Sempre tive uma paixão muito espessa por palavras. Desde miúda me lambuzava com as redações da escola primária para poder ser mais do que eu. As palavras davam-me uma espécie de vida extra, como se, de repente, a professora me pudesse olhar para lá da menina que não sabia a tabuada. Até hoje, a tabuada me faz impressão, soa-me a secura.

As palavras sempre fizeram parte da minha vida como coisas a que me agarro para me perceber. Sei que, às vezes, também atrapalham, mas não as consigo abandonar.

Vim a descobrir, mais tarde, que a minha forma dominante de interpretar o mundo e olhar para ele é essa, preciso de ouvir para me sentir viva, preciso de usar as letras todas juntinhas para perceber que a existência está ali. Não sei se foi por isso que escolhi ser professora, acho que não, essa escolha deveu-se a uma inocência vinda do fundo de uma gaveta que estava no fundo de um armário que já não existe.

Descubro agora que, por causa das palavras e do impacto que elas têm em mim, é nas aulas de filosofia, nas sessões de coaching, nas conversas com os amigos, ou no diálogo interno, que essa paixão espessa sobressai porque está ali o alimento que me nutre. As palavras são o gatilho para ir em frente, para correr ou congelar, para rir ou para chorar, para ir ou para ficar quieta a olhar para aquela espessura que se adensa ou se derrete.

É a união das letras numa palavra e, depois, de muitas palavras numa frase, que permite entregar o que cá dentro existe, é essa dança entre as palavras que traz a clareza ou a confusão, que desperta, instiga, provoca, fomenta, encoraja.
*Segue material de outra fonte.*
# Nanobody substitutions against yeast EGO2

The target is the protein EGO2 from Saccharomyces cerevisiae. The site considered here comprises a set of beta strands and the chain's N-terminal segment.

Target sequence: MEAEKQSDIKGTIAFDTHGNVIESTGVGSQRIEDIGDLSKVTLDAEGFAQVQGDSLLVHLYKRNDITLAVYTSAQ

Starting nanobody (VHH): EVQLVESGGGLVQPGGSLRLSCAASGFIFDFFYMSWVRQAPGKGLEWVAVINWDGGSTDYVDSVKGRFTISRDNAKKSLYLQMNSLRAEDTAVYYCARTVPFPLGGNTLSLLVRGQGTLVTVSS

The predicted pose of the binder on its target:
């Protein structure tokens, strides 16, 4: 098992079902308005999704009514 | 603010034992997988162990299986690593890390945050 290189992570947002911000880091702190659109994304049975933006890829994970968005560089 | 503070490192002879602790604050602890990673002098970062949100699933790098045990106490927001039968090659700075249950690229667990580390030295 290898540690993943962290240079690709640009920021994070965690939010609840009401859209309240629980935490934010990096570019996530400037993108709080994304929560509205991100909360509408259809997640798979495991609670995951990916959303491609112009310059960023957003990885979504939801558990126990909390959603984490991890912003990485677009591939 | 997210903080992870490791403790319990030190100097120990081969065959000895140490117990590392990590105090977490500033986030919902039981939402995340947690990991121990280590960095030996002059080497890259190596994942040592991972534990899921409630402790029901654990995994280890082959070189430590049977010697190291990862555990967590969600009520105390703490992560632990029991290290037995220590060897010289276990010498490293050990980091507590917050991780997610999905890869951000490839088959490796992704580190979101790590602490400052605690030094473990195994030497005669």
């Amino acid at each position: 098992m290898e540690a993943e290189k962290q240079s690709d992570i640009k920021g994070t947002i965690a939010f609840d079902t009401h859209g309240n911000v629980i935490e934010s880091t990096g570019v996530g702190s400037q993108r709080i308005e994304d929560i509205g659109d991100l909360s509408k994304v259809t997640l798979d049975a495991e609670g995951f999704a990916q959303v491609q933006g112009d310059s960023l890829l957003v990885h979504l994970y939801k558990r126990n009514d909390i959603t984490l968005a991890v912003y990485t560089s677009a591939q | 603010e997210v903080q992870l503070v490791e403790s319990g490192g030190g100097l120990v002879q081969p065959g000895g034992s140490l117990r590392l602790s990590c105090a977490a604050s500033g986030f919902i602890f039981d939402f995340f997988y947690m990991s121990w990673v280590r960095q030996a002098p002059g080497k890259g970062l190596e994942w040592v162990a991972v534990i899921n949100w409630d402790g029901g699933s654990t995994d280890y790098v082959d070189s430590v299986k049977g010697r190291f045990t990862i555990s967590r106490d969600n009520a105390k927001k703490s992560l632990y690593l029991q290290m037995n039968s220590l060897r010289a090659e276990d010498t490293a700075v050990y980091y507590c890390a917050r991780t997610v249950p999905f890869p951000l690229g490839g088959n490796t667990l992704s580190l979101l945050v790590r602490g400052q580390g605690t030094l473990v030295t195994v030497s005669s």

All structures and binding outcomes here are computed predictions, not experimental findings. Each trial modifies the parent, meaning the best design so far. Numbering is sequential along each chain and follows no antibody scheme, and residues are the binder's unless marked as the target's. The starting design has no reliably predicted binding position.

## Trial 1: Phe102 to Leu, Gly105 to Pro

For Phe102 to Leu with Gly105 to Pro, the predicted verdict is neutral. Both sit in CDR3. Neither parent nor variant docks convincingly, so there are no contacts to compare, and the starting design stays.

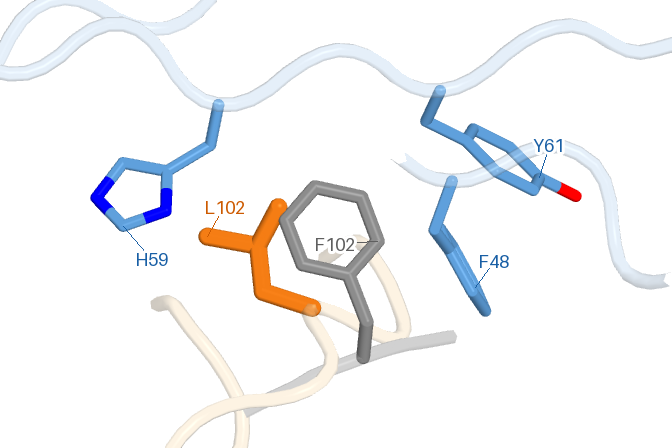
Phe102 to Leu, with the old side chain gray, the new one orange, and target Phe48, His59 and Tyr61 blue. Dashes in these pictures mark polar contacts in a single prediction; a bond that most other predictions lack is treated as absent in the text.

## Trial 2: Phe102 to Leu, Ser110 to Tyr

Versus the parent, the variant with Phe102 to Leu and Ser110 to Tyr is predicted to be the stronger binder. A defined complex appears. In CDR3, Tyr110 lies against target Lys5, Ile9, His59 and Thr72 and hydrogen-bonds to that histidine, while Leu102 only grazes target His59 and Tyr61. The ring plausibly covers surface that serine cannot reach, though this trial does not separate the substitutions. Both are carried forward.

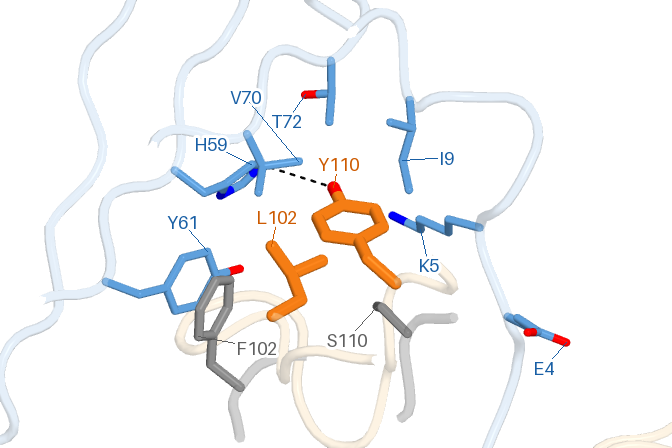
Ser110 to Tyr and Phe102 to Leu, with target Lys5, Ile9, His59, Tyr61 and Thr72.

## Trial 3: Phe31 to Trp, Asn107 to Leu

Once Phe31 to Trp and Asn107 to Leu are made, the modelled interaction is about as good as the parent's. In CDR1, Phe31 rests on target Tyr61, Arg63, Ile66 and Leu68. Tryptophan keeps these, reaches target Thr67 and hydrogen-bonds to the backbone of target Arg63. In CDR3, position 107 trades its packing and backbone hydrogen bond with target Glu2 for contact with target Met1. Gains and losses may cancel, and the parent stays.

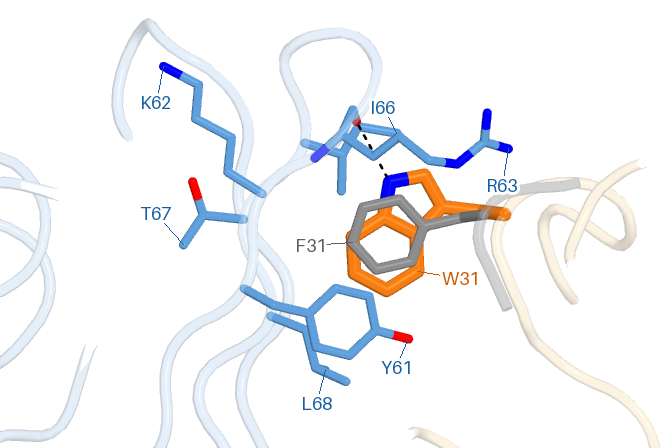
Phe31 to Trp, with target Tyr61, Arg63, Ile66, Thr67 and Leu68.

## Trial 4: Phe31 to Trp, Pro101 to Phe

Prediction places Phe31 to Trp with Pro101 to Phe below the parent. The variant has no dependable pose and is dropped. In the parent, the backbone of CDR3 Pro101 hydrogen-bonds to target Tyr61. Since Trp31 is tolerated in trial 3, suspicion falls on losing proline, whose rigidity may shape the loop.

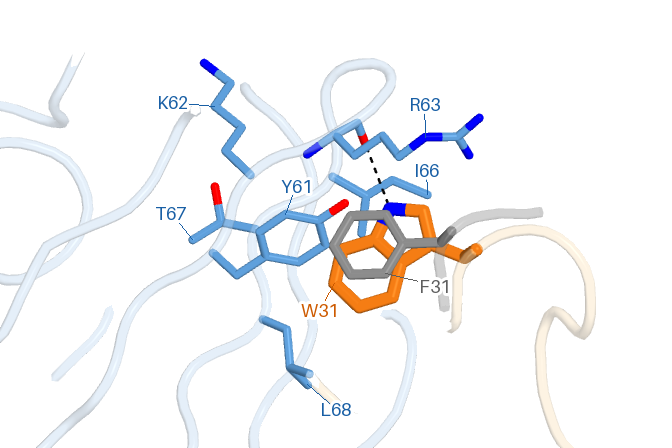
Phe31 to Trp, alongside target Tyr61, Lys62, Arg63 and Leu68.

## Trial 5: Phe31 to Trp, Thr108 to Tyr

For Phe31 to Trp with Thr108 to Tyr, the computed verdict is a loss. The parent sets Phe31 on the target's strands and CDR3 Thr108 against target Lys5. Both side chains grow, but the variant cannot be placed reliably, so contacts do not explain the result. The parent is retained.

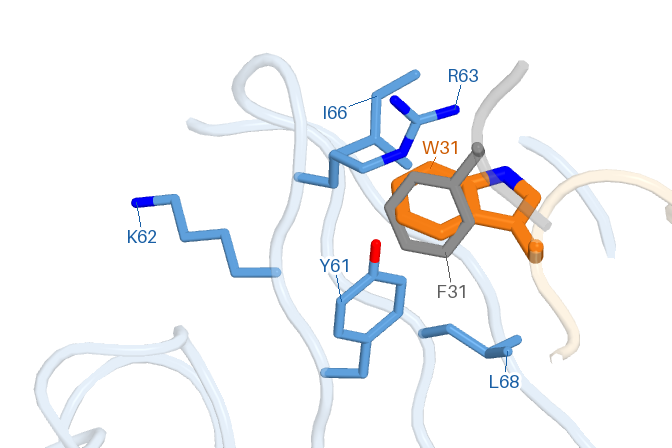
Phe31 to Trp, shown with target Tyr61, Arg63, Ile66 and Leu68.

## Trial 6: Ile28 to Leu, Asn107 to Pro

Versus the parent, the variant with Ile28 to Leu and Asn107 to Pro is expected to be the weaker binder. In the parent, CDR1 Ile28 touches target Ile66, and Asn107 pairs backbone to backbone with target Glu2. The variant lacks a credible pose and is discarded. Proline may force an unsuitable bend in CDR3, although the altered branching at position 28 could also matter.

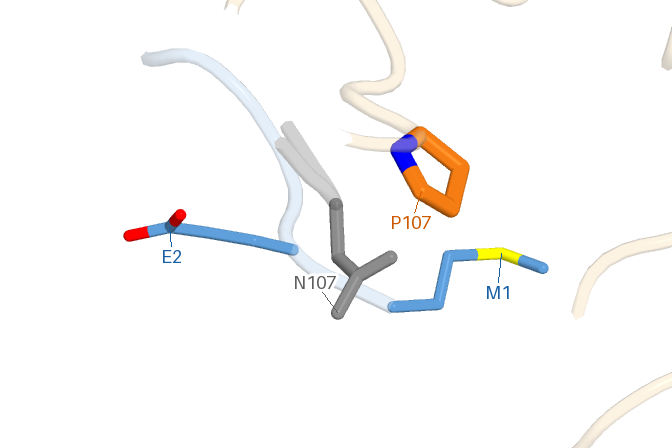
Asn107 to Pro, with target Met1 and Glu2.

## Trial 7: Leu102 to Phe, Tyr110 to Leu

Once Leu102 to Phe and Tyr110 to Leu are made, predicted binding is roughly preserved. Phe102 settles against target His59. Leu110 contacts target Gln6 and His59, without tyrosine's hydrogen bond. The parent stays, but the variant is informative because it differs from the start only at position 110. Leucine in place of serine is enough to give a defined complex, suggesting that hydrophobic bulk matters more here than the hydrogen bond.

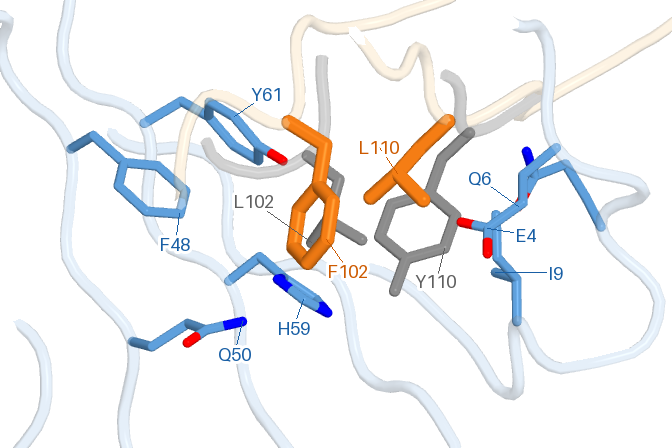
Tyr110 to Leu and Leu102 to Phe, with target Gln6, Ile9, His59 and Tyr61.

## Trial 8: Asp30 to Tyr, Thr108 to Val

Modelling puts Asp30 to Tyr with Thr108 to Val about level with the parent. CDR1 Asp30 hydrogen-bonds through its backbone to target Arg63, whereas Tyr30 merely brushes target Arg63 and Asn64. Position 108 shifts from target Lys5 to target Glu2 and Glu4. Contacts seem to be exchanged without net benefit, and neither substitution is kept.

Às vezes as palavras estão dentro do silêncio, é preciso ter ouvido apurado para que se oiçam.

O Camané canta um fado que começa assim: “São as palavras que eu digo, meu abismo e meu abrigo, partilha de pão e espanto, lucidez que desatina, chão sagrado onde germina, a semente do meu canto.”

E no fim destas palavras postas em cima de um fundo branco, resta-me assumir, como Miguel Esteves Cardoso, que “as palavras são indispensáveis a quem tenha necessidade de escrever ou falar”, e acrescento, as palavras são aquilo tudo a que me agarro para poder existir.